苗大可沉吟的功夫,眼前画面一转,也不知道过去了多久,那朱漆描金的木床,以及屋内奢华的摆设全都被撤了出去,换上了简陋的床榻和陈列后,一个匠人模样的中年人住了进来。
这中年人是个木匠,平日里话不多,且喜欢晚上结束工作后,盘腿坐在床上小酌几杯。
喝得也不是什么好酒,应该是自己去外边酒坊里买来的劣酒,酒水浑浊泛着油花,别说喝下去了,闻一口都得刺鼻难忍。
可偏偏那木匠独好这一口,每晚两到三杯是雷打不动。
期间,女人的魂魄也曾出现过数次,想要和今天这样引起木匠的注意,好让木匠发现自己的尸体。
可说来也怪了,在苗大可看来,木匠并没有什么出奇的地方,却偏偏能让
那女人的魂魄近不得身。
苗大可看到女人每尝试着穿过木匠的身体,让他能够像自己这样短时间内进入通灵状态,却又每每会被一道白光弹开。

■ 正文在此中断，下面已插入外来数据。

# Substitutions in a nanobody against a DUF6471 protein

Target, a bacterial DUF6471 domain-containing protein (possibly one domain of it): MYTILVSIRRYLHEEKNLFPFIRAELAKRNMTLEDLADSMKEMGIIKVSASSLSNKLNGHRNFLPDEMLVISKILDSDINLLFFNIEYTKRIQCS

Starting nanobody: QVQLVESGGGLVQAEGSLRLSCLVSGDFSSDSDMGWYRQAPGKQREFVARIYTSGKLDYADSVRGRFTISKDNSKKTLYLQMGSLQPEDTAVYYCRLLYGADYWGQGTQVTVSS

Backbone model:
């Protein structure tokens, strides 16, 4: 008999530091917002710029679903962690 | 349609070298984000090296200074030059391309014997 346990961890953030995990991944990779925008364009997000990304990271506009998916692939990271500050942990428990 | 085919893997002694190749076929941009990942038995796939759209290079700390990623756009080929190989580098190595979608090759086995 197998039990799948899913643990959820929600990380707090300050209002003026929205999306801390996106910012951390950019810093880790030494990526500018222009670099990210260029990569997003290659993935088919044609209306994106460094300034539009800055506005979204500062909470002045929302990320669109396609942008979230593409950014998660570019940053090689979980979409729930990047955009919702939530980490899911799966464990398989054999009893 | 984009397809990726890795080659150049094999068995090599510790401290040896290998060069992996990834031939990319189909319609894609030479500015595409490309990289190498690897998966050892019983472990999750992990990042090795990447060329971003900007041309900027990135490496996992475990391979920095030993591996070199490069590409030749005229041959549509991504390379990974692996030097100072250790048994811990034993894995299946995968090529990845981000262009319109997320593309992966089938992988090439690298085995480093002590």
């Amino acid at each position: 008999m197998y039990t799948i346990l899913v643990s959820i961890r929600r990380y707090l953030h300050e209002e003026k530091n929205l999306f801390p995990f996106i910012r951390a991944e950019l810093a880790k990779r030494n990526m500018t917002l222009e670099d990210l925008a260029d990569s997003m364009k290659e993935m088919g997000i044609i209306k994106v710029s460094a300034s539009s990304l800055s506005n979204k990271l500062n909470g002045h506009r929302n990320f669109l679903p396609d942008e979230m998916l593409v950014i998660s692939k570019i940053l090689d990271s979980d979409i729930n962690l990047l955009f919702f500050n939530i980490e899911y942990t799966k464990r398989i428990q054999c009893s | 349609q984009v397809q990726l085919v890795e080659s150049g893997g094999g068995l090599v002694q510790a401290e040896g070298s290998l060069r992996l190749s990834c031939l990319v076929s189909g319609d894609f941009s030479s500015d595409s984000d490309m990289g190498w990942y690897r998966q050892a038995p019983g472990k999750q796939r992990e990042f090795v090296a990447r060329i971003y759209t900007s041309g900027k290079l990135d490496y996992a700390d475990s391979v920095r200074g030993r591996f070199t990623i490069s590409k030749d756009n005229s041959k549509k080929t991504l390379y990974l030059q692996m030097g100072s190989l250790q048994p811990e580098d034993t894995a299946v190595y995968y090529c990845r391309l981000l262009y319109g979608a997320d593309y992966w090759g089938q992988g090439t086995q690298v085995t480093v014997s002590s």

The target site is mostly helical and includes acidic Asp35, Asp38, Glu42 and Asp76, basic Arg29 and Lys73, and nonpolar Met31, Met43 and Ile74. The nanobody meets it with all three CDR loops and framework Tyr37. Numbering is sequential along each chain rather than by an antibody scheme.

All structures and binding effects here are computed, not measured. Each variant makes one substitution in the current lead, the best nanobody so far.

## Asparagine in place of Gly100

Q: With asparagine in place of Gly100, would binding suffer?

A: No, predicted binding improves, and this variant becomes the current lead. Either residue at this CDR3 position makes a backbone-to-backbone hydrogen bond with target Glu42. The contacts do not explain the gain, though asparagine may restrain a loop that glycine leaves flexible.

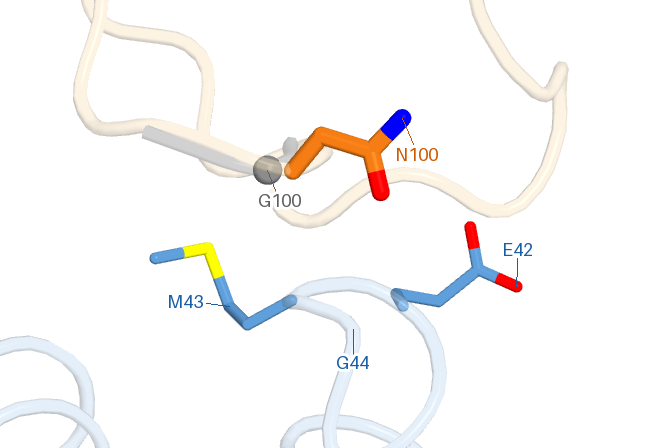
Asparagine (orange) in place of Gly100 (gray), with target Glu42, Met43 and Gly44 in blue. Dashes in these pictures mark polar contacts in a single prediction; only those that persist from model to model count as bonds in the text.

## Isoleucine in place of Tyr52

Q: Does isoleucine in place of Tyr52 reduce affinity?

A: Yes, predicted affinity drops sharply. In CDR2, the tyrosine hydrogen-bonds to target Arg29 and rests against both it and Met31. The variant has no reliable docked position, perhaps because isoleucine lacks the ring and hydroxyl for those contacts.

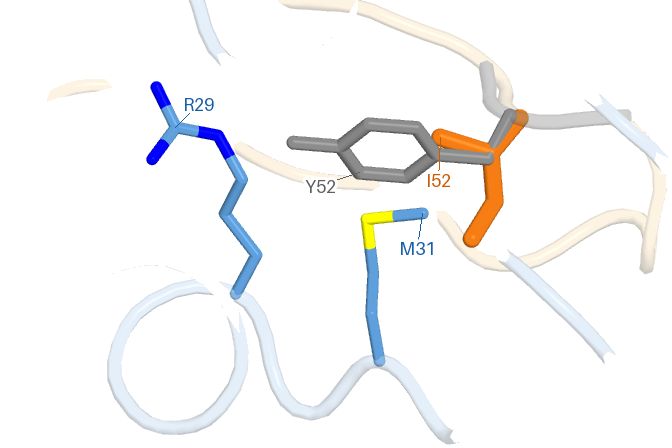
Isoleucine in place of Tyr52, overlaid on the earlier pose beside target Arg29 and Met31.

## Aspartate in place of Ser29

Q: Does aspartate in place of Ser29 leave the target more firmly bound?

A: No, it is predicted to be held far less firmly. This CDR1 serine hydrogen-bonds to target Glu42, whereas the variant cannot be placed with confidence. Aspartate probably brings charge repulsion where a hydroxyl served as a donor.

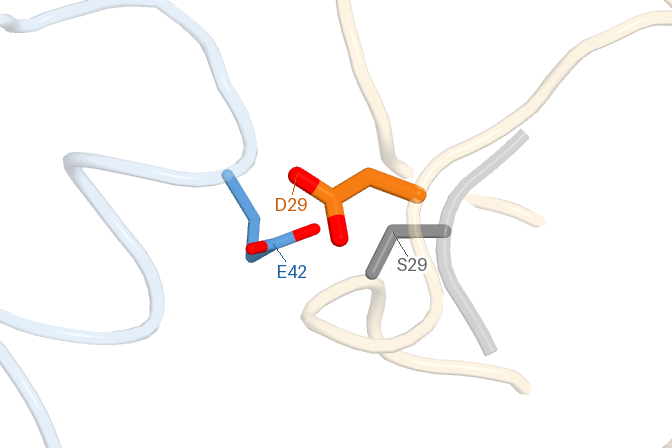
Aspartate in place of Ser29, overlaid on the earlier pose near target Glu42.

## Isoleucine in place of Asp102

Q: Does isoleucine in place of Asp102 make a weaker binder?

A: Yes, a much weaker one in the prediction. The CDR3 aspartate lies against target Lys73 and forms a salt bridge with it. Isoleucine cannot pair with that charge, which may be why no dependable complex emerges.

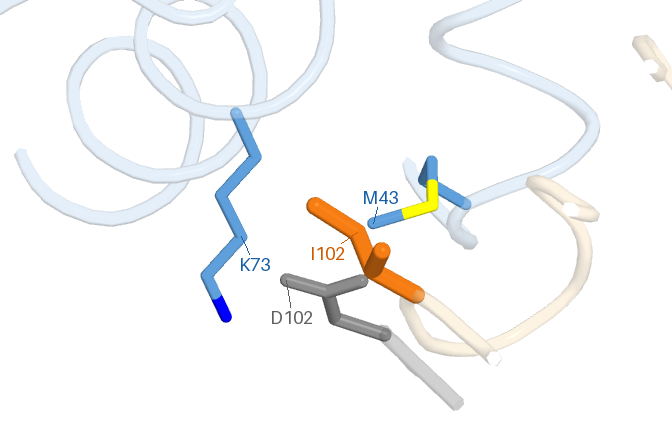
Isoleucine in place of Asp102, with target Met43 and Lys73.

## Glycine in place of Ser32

更可怕的是,每一次尝试过后,女人的魂魄都会越发虚弱,似乎那木匠的到来,除却给府上干活儿以外,更多的存在意义反而是在瓦房中镇守女人的魂魄!
木匠知情与否,苗大可不敢断言。
但是随着时间推移, 木匠的身体状况逐渐变差,时常猛咳不止,眼珠也渐渐开始有血丝充盈。
后来,木匠一次偶然将两张图纸重叠在了一起,透过蜡烛灯光,他发现那两块零部件,竟然存在可以嵌合的设计。
这个发现让木匠兴奋不已,他开始每日留神家丁拿来的图纸,开工之前都会将图纸平铺在桌上细细研究一番。
久而久之,木匠还真研究出了些许成果,他习惯性的将能够嵌合组装的些许零部件,按照脑海中组装后的效果绘制成图,渐渐地这种图纸越来越多,也就引起了德叔的注意。
一次酒后,德叔进入房间查看了被木匠藏在床下的图纸,面色阴沉注视着酣睡的木匠许久后转身离开。